**What the task asks**: Please return every line in the entries below with the word "MPSDPRPLFIYGALCAMPLLAWTMTGEATKIDQVRPLLRRAVVHGYKRCPLYGRDYPAAVPYANSSVDGYLLTPESTSQRRKLDDFEGEAYKIVQVAVTLDDGDGQSSGNIIEADMYVWDQNIETVDRGGRWDLDIFIEDRLEDRLDLFEGMELVGGGTDD" in it.

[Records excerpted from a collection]
:::::

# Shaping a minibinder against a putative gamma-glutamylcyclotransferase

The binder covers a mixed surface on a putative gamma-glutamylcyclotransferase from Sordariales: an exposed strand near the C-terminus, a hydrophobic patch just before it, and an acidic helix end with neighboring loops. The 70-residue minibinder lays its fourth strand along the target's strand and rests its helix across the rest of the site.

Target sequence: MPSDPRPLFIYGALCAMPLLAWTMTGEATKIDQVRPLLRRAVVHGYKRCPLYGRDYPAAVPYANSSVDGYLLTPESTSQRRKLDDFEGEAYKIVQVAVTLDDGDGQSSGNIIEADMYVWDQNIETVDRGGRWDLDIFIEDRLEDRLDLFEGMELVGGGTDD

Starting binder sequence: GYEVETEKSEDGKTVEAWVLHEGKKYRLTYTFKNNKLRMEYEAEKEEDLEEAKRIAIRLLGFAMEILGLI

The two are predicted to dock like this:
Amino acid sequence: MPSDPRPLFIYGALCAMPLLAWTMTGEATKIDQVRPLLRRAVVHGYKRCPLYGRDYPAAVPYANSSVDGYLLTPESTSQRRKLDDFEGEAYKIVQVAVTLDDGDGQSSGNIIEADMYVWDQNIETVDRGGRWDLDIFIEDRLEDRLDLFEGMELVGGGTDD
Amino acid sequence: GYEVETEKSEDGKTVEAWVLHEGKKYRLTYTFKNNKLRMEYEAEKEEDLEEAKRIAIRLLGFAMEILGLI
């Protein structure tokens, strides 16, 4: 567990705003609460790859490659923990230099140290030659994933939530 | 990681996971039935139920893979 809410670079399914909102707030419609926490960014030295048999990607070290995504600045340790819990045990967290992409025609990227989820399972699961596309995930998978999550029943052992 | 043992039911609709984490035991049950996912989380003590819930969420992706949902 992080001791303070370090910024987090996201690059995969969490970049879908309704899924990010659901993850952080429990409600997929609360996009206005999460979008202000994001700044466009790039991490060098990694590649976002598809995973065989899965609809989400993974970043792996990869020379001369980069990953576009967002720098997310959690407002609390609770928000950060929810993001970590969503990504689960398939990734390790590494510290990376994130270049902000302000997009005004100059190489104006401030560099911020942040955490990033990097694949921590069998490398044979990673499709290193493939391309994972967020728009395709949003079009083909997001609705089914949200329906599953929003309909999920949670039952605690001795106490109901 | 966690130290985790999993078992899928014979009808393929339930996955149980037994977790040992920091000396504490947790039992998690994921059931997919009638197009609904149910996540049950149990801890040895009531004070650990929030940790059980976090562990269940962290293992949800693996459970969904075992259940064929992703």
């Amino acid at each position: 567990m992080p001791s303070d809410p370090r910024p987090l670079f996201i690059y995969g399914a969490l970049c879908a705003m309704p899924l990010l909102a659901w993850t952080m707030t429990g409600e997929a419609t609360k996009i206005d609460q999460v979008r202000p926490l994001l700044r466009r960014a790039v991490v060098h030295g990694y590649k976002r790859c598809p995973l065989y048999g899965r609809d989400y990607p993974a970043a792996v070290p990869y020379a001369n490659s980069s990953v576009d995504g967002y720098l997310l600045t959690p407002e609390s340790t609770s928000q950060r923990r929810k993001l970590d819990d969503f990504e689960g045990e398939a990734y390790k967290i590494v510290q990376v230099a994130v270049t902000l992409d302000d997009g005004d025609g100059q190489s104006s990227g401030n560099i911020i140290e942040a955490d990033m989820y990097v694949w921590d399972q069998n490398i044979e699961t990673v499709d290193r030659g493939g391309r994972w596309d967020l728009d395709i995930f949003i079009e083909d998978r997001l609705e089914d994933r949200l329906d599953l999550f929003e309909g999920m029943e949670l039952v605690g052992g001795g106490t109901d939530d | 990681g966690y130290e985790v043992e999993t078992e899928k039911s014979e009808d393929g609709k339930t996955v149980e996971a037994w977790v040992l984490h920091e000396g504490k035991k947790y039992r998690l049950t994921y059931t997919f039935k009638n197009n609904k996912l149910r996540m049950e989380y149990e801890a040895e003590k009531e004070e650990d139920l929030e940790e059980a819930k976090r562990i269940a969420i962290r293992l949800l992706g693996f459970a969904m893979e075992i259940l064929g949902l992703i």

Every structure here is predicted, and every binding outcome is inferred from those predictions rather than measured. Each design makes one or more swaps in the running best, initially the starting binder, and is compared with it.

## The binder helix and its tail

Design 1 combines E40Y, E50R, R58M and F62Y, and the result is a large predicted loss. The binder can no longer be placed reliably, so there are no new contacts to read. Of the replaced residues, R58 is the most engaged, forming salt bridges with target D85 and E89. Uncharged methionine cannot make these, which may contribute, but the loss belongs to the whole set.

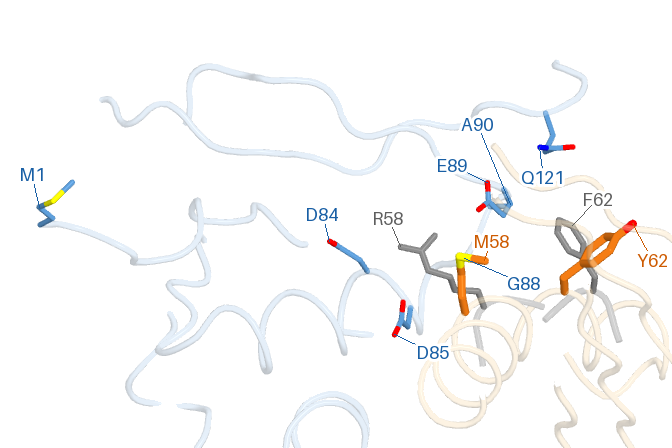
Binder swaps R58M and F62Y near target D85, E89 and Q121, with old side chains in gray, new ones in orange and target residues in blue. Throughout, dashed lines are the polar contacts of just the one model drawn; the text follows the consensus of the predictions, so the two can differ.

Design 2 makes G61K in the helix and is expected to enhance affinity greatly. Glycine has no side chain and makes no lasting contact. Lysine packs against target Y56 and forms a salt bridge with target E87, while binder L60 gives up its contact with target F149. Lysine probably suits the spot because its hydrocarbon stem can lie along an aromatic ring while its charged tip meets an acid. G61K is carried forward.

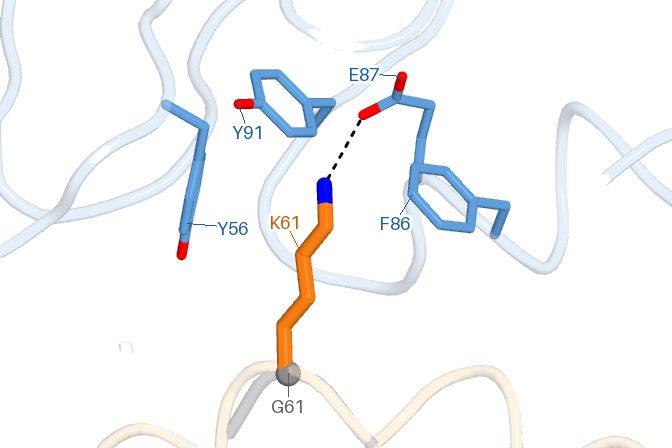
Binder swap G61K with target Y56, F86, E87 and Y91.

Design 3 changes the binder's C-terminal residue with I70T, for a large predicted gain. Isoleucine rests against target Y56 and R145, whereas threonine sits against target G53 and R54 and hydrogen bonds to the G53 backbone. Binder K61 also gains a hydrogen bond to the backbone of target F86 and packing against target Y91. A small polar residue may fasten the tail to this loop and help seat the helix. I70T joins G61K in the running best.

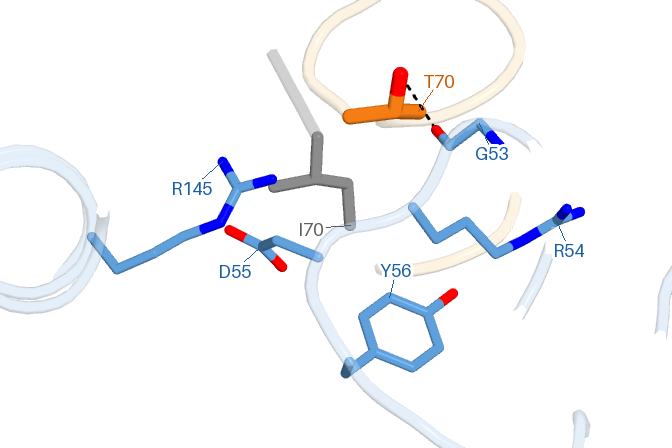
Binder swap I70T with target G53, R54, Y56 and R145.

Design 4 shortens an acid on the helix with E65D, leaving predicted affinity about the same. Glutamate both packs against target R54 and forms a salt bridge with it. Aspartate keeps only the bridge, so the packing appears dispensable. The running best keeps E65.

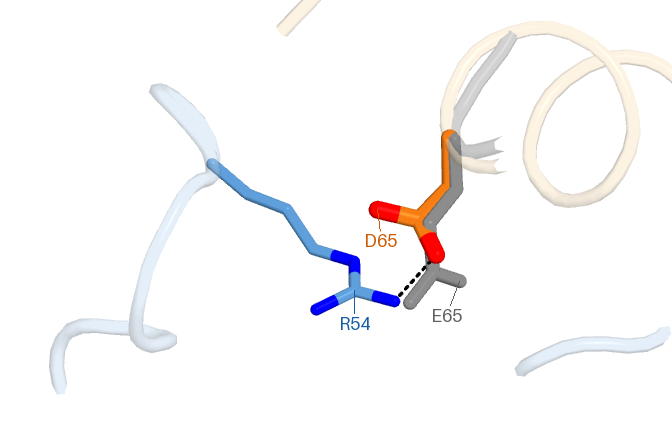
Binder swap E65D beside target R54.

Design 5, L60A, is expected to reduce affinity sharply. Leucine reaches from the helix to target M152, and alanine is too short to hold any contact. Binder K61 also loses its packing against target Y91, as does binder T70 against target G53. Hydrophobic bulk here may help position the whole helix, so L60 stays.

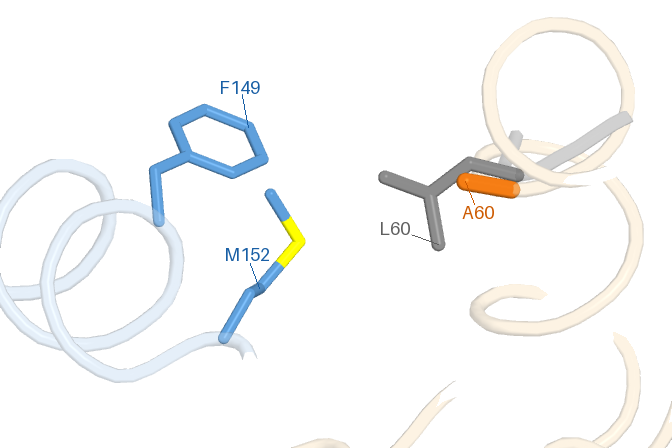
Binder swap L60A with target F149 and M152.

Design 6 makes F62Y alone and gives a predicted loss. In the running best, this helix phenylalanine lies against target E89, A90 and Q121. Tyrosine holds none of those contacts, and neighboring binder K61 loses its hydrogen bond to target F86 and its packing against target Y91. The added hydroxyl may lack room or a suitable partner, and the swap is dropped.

:::::

**Response to this exercise**:
Target sequence: MPSDPRPLFIYGALCAMPLLAWTMTGEATKIDQVRPLLRRAVVHGYKRCPLYGRDYPAAVPYANSSVDGYLLTPESTSQRRKLDDFEGEAYKIVQVAVTLDDGDGQSSGNIIEADMYVWDQNIETVDRGGRWDLDIFIEDRLEDRLDLFEGMELVGGGTDD
Amino acid sequence: MPSDPRPLFIYGALCAMPLLAWTMTGEATKIDQVRPLLRRAVVHGYKRCPLYGRDYPAAVPYANSSVDGYLLTPESTSQRRKLDDFEGEAYKIVQVAVTLDDGDGQSSGNIIEADMYVWDQNIETVDRGGRWDLDIFIEDRLEDRLDLFEGMELVGGGTDD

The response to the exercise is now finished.